AudioUtils
Audio Glossary

What Is Audio Dithering? Definition and Guide

Dithering is a small amount of noise added to audio when reducing bit depth. This sounds counterintuitive — adding noise to improve quality — but it works. Without dithering, reducing from 24-bit to 16-bit produces subtle distortion that is more unpleasant than the noise dithering introduces.

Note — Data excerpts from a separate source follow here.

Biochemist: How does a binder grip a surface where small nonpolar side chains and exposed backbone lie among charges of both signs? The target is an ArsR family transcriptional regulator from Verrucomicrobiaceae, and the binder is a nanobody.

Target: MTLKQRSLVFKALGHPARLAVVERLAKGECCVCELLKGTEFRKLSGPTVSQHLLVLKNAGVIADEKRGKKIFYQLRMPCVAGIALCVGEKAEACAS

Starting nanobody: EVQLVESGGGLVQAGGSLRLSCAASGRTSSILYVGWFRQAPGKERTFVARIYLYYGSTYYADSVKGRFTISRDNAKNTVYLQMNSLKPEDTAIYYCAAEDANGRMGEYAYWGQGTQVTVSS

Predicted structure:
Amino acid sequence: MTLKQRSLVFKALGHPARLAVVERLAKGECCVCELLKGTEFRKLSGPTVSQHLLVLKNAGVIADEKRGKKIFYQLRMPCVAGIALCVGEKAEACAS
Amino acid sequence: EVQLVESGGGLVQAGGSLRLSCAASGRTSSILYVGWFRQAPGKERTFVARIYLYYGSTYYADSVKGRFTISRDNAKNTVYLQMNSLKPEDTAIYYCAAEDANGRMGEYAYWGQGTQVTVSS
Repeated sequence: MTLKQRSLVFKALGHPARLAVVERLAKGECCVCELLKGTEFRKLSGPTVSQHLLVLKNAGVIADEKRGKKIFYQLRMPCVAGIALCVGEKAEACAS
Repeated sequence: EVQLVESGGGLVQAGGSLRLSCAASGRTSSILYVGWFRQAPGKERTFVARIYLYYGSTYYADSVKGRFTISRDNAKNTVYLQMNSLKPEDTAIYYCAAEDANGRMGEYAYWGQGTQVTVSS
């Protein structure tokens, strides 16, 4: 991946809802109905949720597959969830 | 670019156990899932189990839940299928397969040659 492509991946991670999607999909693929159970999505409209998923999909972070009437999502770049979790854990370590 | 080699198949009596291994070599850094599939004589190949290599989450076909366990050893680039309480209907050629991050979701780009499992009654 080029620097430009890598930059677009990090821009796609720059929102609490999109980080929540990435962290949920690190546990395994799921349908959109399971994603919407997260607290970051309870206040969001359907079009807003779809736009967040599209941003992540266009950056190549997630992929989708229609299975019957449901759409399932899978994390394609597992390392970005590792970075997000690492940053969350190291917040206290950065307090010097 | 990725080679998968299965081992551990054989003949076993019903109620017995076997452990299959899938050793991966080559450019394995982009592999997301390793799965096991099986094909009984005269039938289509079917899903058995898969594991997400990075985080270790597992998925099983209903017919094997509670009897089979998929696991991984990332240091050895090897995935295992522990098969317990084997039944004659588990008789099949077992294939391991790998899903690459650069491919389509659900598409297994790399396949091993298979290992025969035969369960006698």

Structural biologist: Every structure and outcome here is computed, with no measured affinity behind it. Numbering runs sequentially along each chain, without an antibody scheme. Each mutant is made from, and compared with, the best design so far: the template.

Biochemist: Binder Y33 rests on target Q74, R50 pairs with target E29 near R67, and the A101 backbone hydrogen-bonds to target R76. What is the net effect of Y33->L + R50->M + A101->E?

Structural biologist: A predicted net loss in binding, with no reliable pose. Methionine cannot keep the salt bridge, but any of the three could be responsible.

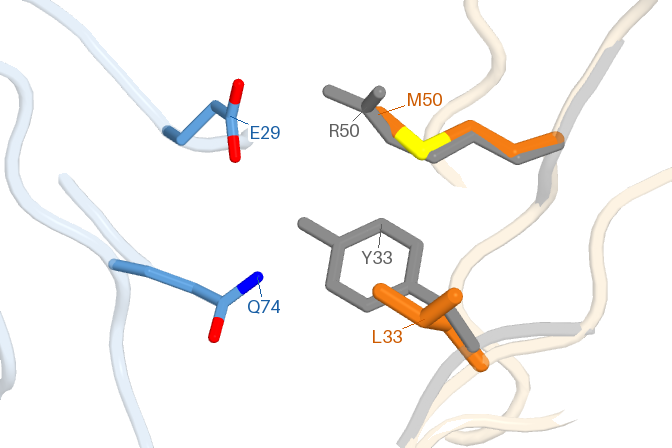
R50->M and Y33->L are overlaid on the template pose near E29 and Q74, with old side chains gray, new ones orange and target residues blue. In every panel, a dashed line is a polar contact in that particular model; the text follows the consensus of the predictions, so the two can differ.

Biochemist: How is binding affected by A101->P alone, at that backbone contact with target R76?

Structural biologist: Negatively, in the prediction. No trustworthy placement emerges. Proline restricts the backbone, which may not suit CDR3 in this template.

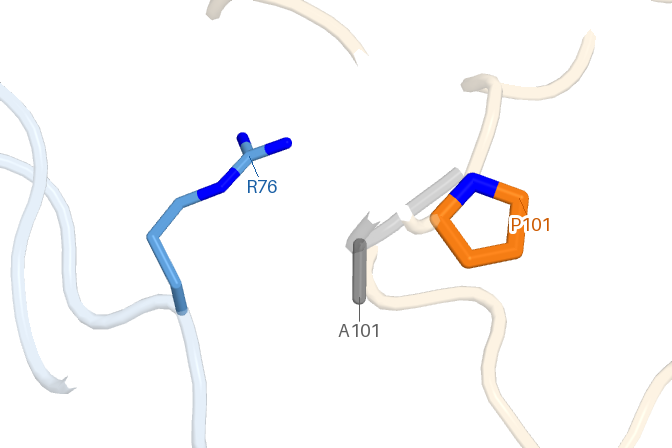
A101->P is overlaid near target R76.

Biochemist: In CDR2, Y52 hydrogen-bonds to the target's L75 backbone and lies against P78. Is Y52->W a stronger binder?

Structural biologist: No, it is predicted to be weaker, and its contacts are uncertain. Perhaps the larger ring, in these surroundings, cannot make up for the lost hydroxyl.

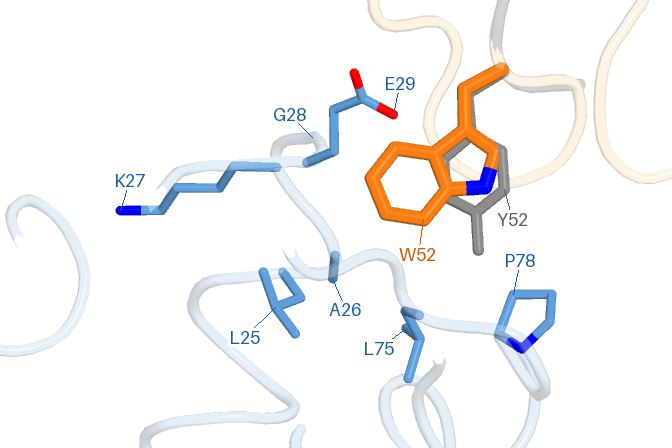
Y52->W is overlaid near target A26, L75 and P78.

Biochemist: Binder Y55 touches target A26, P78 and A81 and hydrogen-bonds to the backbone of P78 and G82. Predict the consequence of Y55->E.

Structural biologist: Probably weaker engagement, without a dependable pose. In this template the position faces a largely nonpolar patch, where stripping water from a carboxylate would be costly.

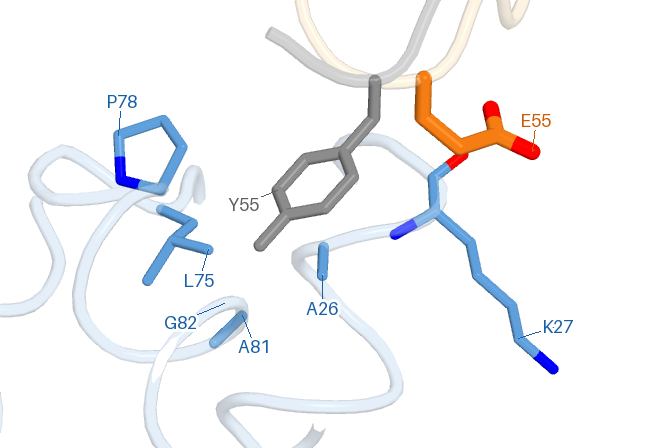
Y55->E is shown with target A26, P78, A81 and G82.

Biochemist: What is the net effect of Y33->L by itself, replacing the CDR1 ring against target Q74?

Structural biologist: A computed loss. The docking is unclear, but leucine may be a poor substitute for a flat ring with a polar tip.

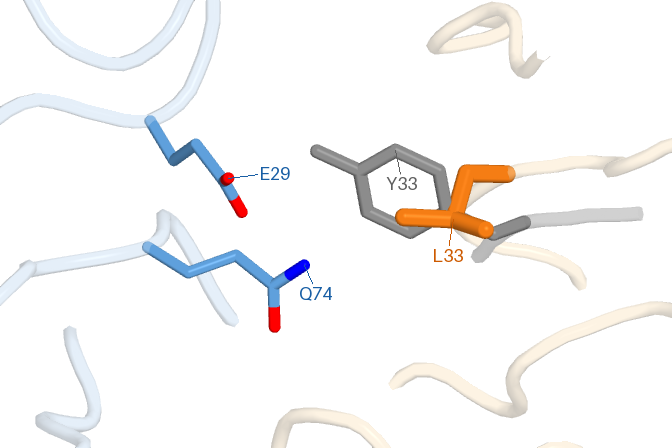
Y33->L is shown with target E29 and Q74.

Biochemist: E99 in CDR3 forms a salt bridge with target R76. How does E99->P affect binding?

Why Bit Depth Reduction Causes Problems

Digital audio represents amplitude as numbers. At 24-bit, you have 16,777,216 possible amplitude values. At 16-bit (CD quality), you have 65,536. When you reduce bit depth, you must round each sample to the nearest available value. This rounding introduces quantization error — the difference between the original value and the rounded value. At normal listening levels, quantization error is inaudible. But in very quiet passages — the tail of a reverb, a faded ending, near silence — the error becomes a significant fraction of the signal. The result is quantization distortion: a harsh, buzzing artifact that is clearly artificial.

How Dithering Works

Dithering adds a tiny amount of random noise before quantization. This noise randomizes the rounding errors instead of letting them accumulate into patterns. Random noise is perceptually less objectionable than patterned quantization distortion — the ear accepts noise as natural, while it rejects the repeating artifacts of undithered quantization. The noise is typically added at the threshold of audibility — around -90 to -96 dBFS for 16-bit audio. Shaped dithering (like TPDF or noise shaping curves) pushes the dither noise into frequencies where hearing is least sensitive, usually above 10 kHz, making it even less perceptible.

Types of Dithering

RPDF (Rectangular Probability Density Function): Simple random noise. Reduces quantization distortion but adds flat-spectrum noise. TPDF (Triangular Probability Density Function): Two layers of RPDF. Better error decorrelation. The standard for most mastering applications. Noise-shaped dithering: Applies a filter to concentrate dither noise in less audible frequency ranges. Common implementations include POW-r (three levels of noise shaping) and UV22 from Apogee. Noise shaping can reduce perceived noise by 6-10 dB compared to flat-spectrum TPDF. Most DAW dithering options include TPDF and at least one noise-shaped option.

When to Apply Dithering

Apply dithering exactly once: at the final export step when reducing bit depth. Specifically: when going from 24-bit or 32-bit float internal processing to 16-bit for CD or distribution. Never dither in the middle of a session. Never dither when exporting to 24-bit — there is no bit depth reduction happening. Never dither multiple times — it adds noise unnecessarily. In your DAW, enable dithering in the export or bounce dialog. In Pro Tools, select Pow-r or UV22HR. In Logic Pro, select the dither setting in the Export dialog. In Ableton Live, use the Dither setting in Export. AudioUtils applies appropriate dithering automatically when the output format requires a bit depth reduction.

Dithering in Practical Audio Work

Most listeners cannot consciously identify undithered quantization noise in real-world listening conditions. But mastering engineers and experienced listeners notice it in A/B comparisons, especially on classical music, acoustic recordings, and anything with long, quiet decay tails. For casual conversions — voice memos, podcast exports, video game audio — the difference is academic. For commercial music releases, vinyl transfers, and archival masters destined for CD, always apply dithering at the 16-bit export stage. When converting audio files with AudioUtils for distribution, dithering is handled transparently. You do not need to think about it unless you are mastering for CD.